Fucose-containing sulfated polysaccharides, known as fucoidans/sulfated fucans, are the substrate of fucoidanase and are involved in cell integrity and defense in brown macroalgae. The fucoidan structure is complex and highly variable as species, season, and extraction method can impact its composition. Its general structure consists of sulfated fucose units making the backbone with sugar residue branches like galactose, glucose, mannose, xylose, rhamnose and glucuronic acid. The primary linkages are ⍺-1,3 linkages and ⍺-1,4 linkages and also vary in location and frequency across species.

== Sources/Organisms ==
Phaeophyceans, brown algae, are the source of fucoidan in marine environments while associated bacteria, algae and fungi contain fucoidanase. There are also notable invertebrates in which fucoidanase has been extracted ie: mollusk, echinoderms, urchins

== Enzyme function in the cell ==
Fucoidanase breaks down complex fucoid sugars into smaller, more bioavailable oligosaccharides. Organisms with the enzyme, primarily heterotrophic marine bacteria, use it to process fucoidan in their metabolic pathways The degradation of this molecule contributes to the symbioses microbes have with the macroalgae that produce it, feeding into a more complex relationship that can be described as the holobiont relationship.

== Structure ==
The structure of fucoidanase matches the variability of the complex sugar it interacts with but a common feature of these enzymes is multi-modularity. As of 2025 seven fucoidanases have been structurally characterized in the GH107 and GH168 family. Of the enzymes with 3D structures they are primarily composed of (𝛽/⍺) 8-barrel domains. These domains are described to have folds consistent with the immunoglobulin superfamily and calcium atoms bound at an apical end. The GH107 family is attractive to researchers structurally because of the differential substrate specificity and high variability in the active site architecture. Advancements in understanding its structure can possibly be translated to other enzymes in closely related families. For example, research using X-ray crystallography and NMR analysis has generated crystal structures of P5FcnA revealing a histidine side chain that acts as an acid/base catalytic residue in a retaining mechanism. Additionally in GH107 enzymes the surface includes grooves and the ability to contort which increases the range of application to other fucoidan sources. There are limited studies investigating the catalytic mechanism of fucoidanase because of the variable characteristics of its substrate.

== Mechanism ==
This enzyme catalyses the following chemical reaction Endohydrolysis of (1->2)-alpha-L-fucoside linkages in fucoidan without release of sulfate. Mechanistically the hydrolysis of fucoidan bonds is catalyzed by the retention of sulfate, the maintained stereochemistry of the sulfate group to the parent molecule during hydrolysis, in fucoidan. In MfFcnA, a GH107 enzyme, it utilizes a hydrolytic mechanism where the side chain Asp acts as a bond forming nucleophile and the His side chains as acid/bases. The residue and the catalytic mechanism are conserved in other GH107 enzymes but the active site is variable to allow for differential substrate specificity.

== Application ==
Fucoidan has been established as having antioxidant, anti-inflammatory, and antibacterial activity making it attractive in the pharmaceutical, cosmetic, health and food based industries.
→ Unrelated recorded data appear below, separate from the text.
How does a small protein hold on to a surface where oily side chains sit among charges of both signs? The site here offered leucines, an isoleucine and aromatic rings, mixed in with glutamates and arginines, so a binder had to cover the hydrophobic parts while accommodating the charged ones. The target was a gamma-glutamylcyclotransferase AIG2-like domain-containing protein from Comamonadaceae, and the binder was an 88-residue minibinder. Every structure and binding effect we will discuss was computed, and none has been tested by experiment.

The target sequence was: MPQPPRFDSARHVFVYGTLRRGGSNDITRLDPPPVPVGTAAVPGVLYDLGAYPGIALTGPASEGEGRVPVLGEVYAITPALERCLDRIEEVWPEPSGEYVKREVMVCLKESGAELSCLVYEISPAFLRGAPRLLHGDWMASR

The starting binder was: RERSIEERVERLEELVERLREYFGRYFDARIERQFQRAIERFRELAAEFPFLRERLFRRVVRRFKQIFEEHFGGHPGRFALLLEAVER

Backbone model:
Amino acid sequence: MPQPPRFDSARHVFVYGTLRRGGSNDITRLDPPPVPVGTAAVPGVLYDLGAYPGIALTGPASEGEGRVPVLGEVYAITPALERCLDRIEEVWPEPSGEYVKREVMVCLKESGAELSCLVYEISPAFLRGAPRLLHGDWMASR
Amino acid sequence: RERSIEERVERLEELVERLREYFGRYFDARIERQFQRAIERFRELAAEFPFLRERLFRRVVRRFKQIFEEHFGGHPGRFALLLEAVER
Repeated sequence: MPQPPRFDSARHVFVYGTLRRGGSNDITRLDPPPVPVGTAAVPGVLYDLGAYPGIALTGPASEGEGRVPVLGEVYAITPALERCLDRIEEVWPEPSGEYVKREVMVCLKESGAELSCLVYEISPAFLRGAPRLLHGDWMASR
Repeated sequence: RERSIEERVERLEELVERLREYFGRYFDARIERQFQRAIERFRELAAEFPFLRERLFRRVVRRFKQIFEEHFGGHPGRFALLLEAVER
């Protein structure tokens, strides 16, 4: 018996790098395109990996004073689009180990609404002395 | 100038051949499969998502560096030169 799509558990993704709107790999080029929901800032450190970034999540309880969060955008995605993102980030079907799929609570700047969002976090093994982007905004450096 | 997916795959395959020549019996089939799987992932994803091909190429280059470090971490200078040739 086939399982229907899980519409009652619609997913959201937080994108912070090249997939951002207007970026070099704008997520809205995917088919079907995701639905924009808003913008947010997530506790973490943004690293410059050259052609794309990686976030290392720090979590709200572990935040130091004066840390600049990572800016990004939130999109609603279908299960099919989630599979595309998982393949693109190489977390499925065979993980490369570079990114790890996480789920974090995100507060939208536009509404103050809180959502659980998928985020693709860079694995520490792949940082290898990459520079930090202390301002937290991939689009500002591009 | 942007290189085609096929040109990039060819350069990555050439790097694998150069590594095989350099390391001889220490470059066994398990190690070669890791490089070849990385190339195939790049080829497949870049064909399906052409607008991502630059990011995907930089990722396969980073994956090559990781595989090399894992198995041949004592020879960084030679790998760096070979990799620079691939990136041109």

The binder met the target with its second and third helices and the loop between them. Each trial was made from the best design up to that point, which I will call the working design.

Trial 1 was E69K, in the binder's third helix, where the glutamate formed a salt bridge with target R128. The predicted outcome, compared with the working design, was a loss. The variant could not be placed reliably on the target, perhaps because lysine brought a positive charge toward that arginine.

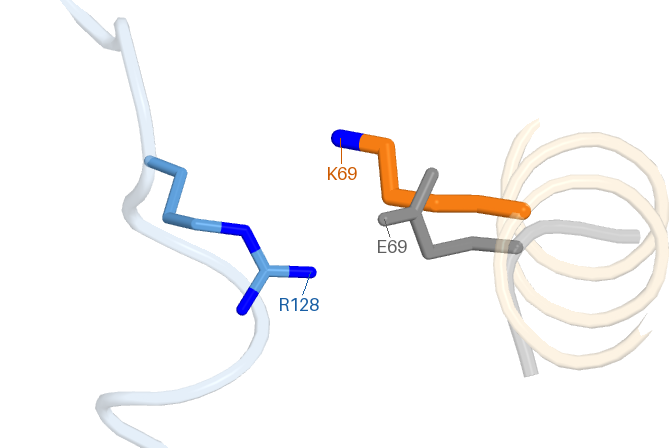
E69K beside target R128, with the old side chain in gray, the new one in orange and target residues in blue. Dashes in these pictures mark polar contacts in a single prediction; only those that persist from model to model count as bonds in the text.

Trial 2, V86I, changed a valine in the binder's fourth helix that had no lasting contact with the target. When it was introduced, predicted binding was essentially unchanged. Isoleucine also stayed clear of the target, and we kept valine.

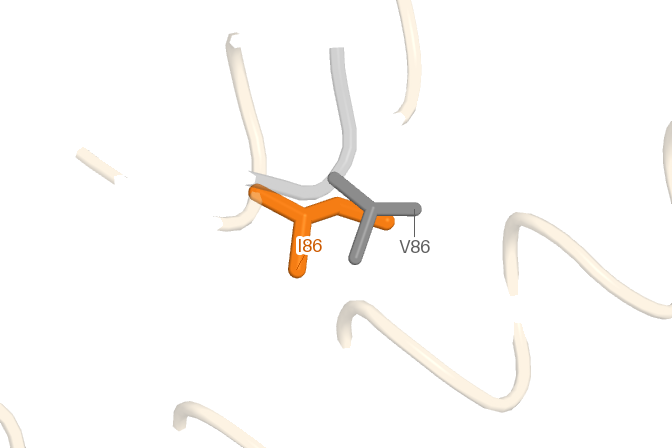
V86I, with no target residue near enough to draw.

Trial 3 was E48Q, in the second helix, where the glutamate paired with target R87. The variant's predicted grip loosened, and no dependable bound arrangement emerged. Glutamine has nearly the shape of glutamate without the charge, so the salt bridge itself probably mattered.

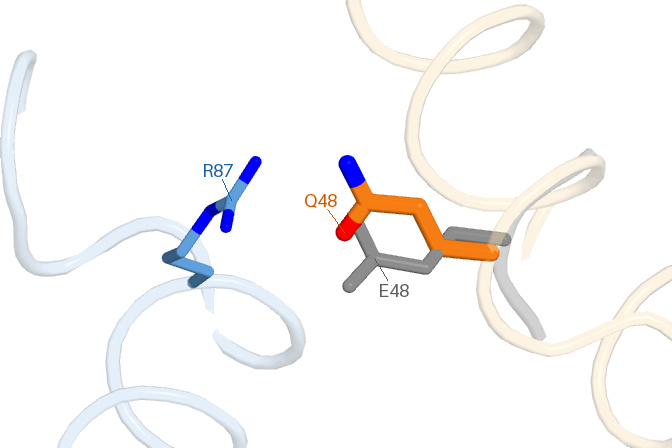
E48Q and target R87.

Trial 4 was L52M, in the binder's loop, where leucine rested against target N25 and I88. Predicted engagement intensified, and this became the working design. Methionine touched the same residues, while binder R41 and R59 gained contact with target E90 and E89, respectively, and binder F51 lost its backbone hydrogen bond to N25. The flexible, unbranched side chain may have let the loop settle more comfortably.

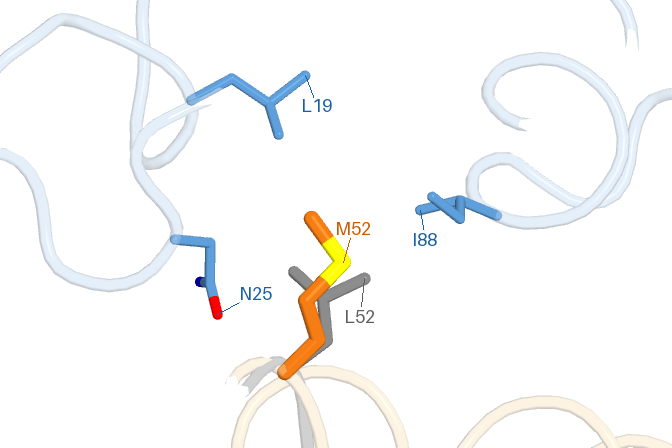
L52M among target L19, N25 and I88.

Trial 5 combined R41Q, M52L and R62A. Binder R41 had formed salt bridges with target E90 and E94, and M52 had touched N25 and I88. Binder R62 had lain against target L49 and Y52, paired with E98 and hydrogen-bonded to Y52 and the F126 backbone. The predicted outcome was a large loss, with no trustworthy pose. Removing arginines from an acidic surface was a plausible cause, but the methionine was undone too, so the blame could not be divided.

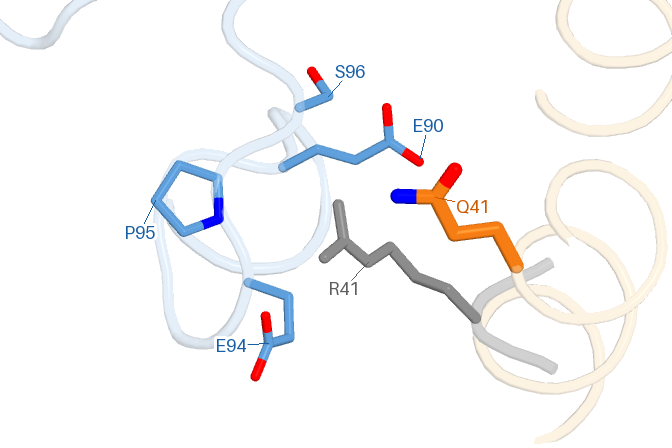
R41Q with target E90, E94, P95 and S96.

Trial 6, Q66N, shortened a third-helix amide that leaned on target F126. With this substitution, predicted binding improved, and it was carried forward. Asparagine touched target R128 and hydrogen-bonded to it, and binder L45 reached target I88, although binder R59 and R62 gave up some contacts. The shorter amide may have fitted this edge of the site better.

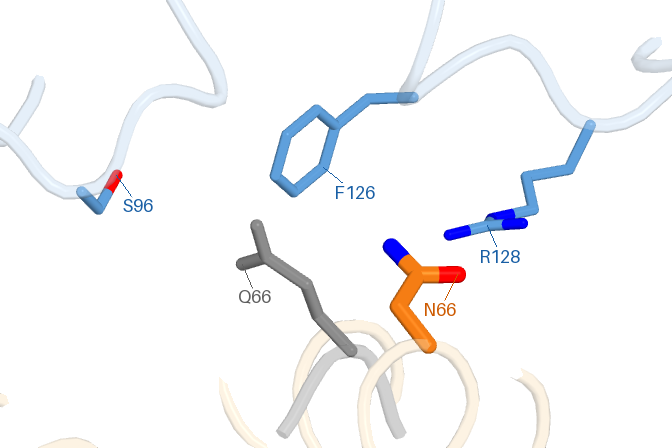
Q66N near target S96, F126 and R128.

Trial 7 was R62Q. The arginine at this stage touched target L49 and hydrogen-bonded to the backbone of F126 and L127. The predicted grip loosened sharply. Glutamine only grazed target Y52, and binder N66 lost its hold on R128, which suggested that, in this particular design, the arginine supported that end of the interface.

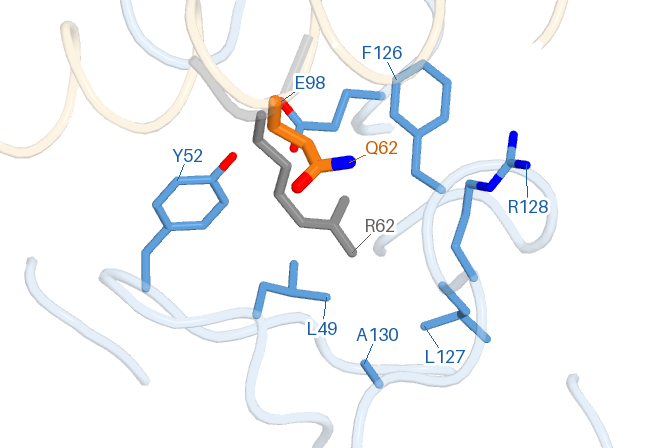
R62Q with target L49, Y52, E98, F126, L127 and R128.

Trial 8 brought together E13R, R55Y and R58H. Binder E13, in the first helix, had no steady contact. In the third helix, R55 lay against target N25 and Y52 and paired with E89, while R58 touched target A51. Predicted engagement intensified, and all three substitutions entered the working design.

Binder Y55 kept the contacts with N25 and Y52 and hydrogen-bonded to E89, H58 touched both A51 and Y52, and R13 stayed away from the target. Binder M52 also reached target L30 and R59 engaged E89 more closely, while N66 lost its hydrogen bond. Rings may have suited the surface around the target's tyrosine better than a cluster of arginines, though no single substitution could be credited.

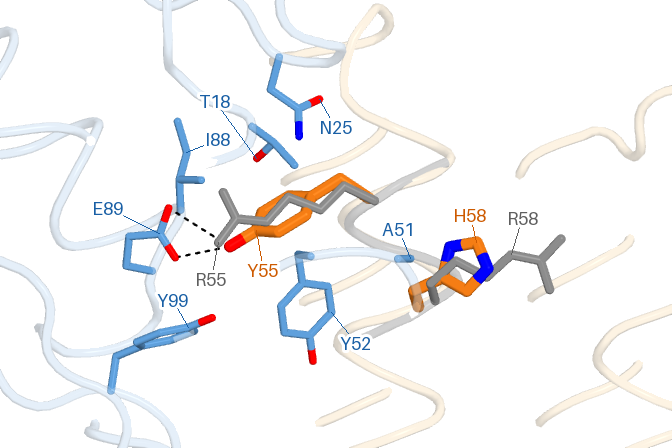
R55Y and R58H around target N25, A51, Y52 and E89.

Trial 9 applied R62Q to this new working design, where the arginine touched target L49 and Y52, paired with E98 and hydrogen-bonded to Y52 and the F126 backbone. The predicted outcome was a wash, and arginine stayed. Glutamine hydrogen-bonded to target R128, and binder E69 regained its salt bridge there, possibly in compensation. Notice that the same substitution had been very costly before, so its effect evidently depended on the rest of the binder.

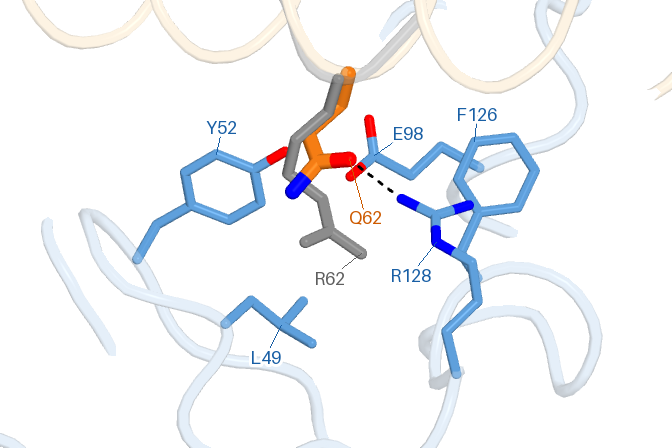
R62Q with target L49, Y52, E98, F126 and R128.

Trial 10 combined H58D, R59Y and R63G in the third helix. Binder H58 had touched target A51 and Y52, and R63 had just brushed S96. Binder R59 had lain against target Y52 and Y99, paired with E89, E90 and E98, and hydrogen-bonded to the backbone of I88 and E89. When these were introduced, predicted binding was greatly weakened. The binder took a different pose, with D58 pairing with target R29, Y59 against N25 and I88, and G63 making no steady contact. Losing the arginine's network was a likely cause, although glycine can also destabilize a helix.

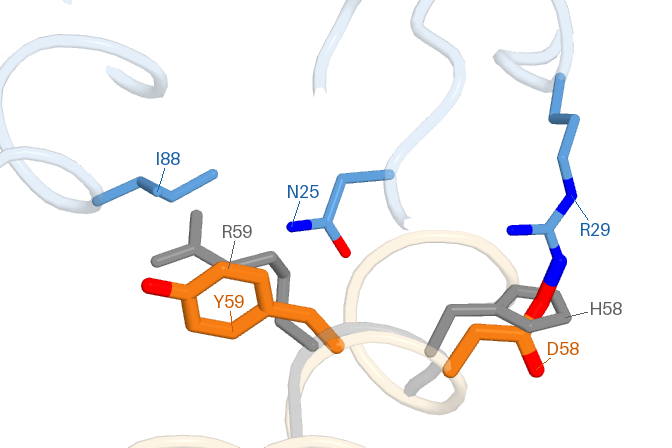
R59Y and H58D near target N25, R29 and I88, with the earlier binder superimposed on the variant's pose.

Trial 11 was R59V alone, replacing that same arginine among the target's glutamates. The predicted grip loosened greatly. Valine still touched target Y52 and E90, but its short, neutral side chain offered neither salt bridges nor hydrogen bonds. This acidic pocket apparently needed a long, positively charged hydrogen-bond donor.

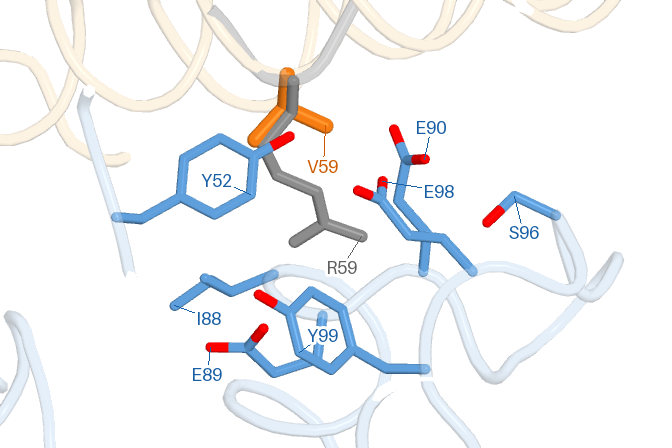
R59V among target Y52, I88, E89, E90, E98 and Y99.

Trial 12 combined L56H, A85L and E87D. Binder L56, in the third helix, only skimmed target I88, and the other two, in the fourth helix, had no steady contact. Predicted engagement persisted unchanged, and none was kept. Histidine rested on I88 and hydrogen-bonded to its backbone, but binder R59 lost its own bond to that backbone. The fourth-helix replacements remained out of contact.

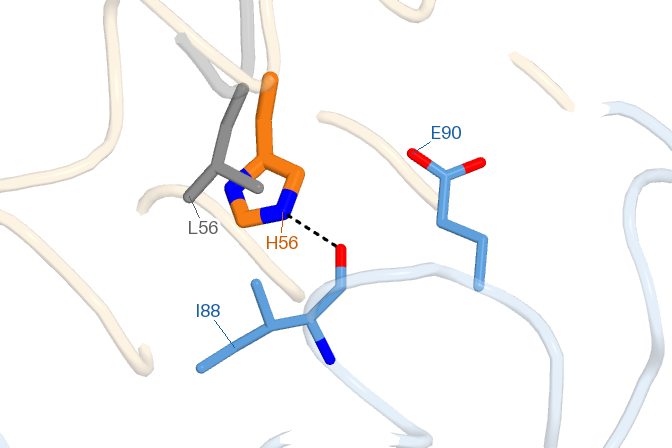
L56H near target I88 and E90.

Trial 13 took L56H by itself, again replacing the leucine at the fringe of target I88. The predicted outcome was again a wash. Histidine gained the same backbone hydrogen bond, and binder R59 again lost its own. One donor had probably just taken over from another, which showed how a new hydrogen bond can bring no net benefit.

There is interest in processing natural high molecular weight fucoidan to a lower molecular weight version on industrial scales using fucoidanase. Lower molecular weight improves solubility, absorption rate, and gives fucoidan low viscosity while retaining bioactive properties.

Challenges in characterizing fucoidanase’s structure and mechanisms relates to the culturing paradox of microbes as it is excreted from marine microorganisms that are difficult to isolate and culture. Additionally the complexity of the substrates prevent the determination of clearly defined degradation pathways.